En Italia, la retórica electoral contra la migración dejó de estar solo en los discursos. “Se acabó la buena vida”, resumió el ministro del interior Matteo Salvini, promotor de la ley que endurece las medidas contra refugiados y cuyo primer efecto fue el cierre del segundo centro de acogida de migrantes de ese país.
Castelnuovo di Porto, considerado un lugar modelo para la integración de refugiados, e incluso visitado por el papa Francisco en 2016 como muestra de convivencia entre distintas culturas, fue cerrado. Sus 535 residentes los repartieron en otros lugares de atención a migrantes o directamente expulsados a las calles.
“Me comprometí a cerrar las megaestructuras de recepción, donde hay desperdicios y delitos”, argumentó Salvini. Agregó que el Estado italiano ahorrará unos 6 millones de euros con la expulsión, a lo que una de las diputadas opositoras, Rosella Muroni le contestó: “¿Y a dónde irán? Son personas, no números”.
Fábrica de clandestinos
La ley antimigración, también llamada decreto Salvini, no se detiene en los centros de acogida de refugiados. Tras su aprobación en diciembre del año pasado, en Italia se abrió el camino para la expulsión de migrantes considerados un “peligro social”. También facilita la deportación de los extranjeros que reciban una primera condena, sin darles espacio a rebatir la decisión y buscar una absolución en segunda instancia.
El gran vacío de la norma, para María Teresa Palacios, experta en migración y directora del Grupo de Derechos Humanos de la Universidad del Rosario, es que bajo el argumento de la seguridad se incluye a un grupo indeterminado de personas y deja en el aire la posibilidad de una deportación masiva (ver recuadro).
El otro riesgo, de acuerdo a Graziano Palamara, experto italiano en relaciones internacionales y profesor de la Universidad del Rosario, es que la ley Salvini, en lugar de estar reduciendo la migración ilegal, la aumente.

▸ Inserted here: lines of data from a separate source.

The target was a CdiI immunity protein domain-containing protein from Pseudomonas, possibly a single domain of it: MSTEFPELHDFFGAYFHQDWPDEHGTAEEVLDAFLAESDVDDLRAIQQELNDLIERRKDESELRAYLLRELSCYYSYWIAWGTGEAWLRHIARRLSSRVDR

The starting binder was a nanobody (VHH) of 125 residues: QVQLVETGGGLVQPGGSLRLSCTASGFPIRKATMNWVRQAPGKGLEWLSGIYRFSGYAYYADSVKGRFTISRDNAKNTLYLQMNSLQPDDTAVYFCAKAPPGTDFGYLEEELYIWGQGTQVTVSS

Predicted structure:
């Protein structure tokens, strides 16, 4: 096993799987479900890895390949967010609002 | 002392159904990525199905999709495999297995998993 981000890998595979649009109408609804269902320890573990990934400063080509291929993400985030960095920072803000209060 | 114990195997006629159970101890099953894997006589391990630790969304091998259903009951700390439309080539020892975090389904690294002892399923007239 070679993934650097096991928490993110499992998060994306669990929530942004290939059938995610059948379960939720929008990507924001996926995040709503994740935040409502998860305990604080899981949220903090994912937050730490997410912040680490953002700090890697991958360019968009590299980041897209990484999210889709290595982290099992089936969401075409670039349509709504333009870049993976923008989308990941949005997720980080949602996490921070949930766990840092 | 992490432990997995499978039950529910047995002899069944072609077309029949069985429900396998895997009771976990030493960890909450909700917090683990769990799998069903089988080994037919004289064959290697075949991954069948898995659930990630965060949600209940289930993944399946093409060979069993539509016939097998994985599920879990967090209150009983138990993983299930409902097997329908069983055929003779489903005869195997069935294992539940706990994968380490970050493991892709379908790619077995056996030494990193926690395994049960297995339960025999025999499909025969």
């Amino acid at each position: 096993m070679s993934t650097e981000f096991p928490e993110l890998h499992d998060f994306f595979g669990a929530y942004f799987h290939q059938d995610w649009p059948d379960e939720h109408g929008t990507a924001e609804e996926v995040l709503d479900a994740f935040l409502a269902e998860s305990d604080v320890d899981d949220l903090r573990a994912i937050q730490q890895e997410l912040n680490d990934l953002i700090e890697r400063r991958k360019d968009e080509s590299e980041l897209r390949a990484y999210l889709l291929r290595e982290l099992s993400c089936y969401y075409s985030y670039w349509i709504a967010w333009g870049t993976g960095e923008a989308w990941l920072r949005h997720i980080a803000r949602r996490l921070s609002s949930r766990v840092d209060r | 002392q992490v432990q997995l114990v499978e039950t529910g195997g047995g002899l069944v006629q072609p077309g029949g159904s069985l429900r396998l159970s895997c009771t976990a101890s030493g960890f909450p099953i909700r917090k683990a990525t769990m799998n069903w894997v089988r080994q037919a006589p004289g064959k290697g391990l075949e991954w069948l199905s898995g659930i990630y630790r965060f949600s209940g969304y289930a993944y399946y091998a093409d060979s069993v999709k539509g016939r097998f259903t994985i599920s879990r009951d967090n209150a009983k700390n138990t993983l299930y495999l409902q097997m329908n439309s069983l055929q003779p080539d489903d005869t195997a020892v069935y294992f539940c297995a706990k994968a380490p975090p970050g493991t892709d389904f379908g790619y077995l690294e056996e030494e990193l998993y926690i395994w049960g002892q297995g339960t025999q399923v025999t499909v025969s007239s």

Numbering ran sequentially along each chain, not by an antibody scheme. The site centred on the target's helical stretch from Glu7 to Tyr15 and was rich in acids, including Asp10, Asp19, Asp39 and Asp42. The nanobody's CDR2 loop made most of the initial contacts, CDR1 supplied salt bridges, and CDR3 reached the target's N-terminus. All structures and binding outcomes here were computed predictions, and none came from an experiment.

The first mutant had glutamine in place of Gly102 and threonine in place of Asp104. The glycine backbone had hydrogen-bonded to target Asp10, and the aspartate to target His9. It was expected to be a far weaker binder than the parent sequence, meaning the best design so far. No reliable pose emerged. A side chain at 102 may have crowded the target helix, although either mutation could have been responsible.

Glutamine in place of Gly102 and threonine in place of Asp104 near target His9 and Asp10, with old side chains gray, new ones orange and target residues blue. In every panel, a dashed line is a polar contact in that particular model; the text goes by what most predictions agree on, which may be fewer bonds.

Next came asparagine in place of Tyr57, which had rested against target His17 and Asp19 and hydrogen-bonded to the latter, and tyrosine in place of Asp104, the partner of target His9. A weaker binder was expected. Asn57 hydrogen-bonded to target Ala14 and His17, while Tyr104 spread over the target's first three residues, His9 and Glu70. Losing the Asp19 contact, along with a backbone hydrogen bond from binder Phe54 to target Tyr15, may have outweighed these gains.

“Realmente, están creando clandestinos”, afirma. Y explica que el efecto de retirar la condición de refugiado a cientos de miles de personas –600.000 migrantes permanecen de forma irregular en Italia, según el Instituto Cattaneo– y reafirma la posición de Palamara.
Las dos Italias
Pero este primer efecto de la ley antimigración no fue aceptado sin más. Videos grabados por migrantes expulsados, registrados por el diario italiano Reppublica, despertaron indignación. En estos cuentan que dejaron de comer varios días e incluso bebieron agua del inodoro para evitar la deshidratación en los lugares a los que fueron enviados.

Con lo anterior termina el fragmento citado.